Source records –
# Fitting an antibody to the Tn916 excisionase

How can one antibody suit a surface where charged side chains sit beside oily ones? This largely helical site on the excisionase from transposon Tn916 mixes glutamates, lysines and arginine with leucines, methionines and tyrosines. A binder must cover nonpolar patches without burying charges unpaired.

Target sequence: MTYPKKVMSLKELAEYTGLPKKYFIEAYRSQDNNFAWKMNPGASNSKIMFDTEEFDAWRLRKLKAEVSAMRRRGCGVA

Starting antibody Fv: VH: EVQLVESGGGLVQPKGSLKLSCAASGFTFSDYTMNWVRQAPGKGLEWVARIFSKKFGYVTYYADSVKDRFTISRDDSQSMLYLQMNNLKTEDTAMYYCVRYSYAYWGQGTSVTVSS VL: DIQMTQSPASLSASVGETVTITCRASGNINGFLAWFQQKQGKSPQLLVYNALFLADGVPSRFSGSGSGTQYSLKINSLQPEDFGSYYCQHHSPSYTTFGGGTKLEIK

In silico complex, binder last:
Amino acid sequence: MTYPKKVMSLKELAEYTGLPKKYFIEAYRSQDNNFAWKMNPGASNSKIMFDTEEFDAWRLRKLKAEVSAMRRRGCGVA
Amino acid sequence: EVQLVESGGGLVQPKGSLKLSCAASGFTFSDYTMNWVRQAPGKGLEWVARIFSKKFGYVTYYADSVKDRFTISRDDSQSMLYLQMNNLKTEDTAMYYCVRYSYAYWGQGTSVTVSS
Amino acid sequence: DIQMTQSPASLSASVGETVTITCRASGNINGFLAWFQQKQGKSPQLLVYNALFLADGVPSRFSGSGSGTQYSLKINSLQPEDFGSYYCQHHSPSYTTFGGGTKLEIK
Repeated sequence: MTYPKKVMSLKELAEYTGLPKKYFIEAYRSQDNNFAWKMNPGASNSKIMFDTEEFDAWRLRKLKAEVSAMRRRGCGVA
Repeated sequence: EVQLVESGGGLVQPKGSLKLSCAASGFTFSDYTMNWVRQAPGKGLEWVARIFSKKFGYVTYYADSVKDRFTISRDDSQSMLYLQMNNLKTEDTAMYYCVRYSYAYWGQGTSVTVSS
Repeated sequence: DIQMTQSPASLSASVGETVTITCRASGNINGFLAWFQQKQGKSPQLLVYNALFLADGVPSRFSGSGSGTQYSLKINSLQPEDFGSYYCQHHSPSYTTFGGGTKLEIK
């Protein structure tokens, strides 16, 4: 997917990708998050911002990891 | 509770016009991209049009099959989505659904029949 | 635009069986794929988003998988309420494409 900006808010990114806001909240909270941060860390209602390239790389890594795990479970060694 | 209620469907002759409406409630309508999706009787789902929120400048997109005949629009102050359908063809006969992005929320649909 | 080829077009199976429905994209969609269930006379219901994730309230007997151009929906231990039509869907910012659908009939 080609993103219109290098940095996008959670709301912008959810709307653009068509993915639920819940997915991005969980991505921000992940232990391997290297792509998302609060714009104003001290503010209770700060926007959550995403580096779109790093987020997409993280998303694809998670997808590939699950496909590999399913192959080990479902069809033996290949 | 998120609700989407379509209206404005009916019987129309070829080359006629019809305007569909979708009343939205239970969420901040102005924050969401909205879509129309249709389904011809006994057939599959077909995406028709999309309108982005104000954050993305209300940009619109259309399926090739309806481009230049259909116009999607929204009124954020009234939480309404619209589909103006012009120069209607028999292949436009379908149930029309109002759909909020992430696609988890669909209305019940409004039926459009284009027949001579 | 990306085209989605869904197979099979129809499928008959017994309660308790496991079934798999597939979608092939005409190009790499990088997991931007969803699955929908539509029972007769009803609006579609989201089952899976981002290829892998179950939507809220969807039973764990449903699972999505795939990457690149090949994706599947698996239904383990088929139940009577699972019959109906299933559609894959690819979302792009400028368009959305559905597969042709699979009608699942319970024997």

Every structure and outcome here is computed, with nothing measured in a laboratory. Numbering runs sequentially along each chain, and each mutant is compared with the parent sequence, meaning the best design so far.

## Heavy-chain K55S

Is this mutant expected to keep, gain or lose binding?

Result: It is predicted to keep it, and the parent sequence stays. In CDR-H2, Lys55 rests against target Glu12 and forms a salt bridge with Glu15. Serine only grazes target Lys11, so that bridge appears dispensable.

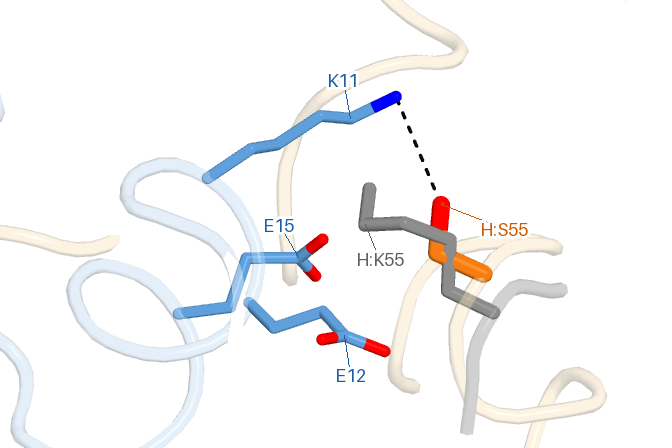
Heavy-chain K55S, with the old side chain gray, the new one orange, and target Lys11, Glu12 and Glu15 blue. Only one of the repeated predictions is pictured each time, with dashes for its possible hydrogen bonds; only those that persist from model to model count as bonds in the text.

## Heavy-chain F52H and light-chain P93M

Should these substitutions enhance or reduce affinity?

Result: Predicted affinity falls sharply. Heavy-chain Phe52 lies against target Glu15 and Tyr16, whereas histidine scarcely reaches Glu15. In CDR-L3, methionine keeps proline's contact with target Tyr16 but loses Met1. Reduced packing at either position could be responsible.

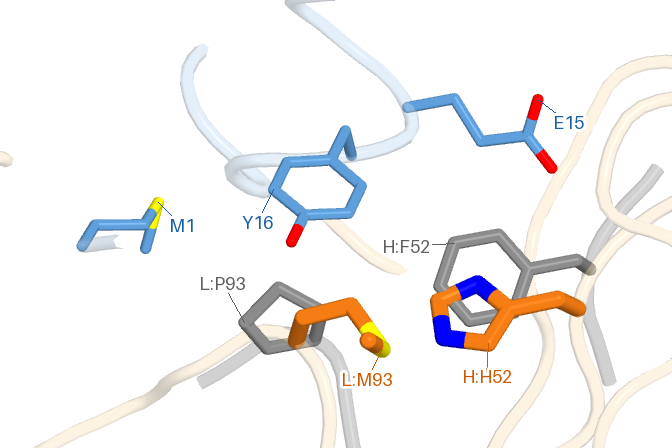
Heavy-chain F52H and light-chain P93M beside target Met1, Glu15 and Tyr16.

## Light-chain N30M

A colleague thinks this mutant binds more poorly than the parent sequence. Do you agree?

Goal of the exercise – For each line in the entries that holds "Amino", return that line.

Task solution –
Amino acid sequence: MTYPKKVMSLKELAEYTGLPKKYFIEAYRSQDNNFAWKMNPGASNSKIMFDTEEFDAWRLRKLKAEVSAMRRRGCGVA
Amino acid sequence: EVQLVESGGGLVQPKGSLKLSCAASGFTFSDYTMNWVRQAPGKGLEWVARIFSKKFGYVTYYADSVKDRFTISRDDSQSMLYLQMNNLKTEDTAMYYCVRYSYAYWGQGTSVTVSS
Amino acid sequence: DIQMTQSPASLSASVGETVTITCRASGNINGFLAWFQQKQGKSPQLLVYNALFLADGVPSRFSGSGSGTQYSLKINSLQPEDFGSYYCQHHSPSYTTFGGGTKLEIK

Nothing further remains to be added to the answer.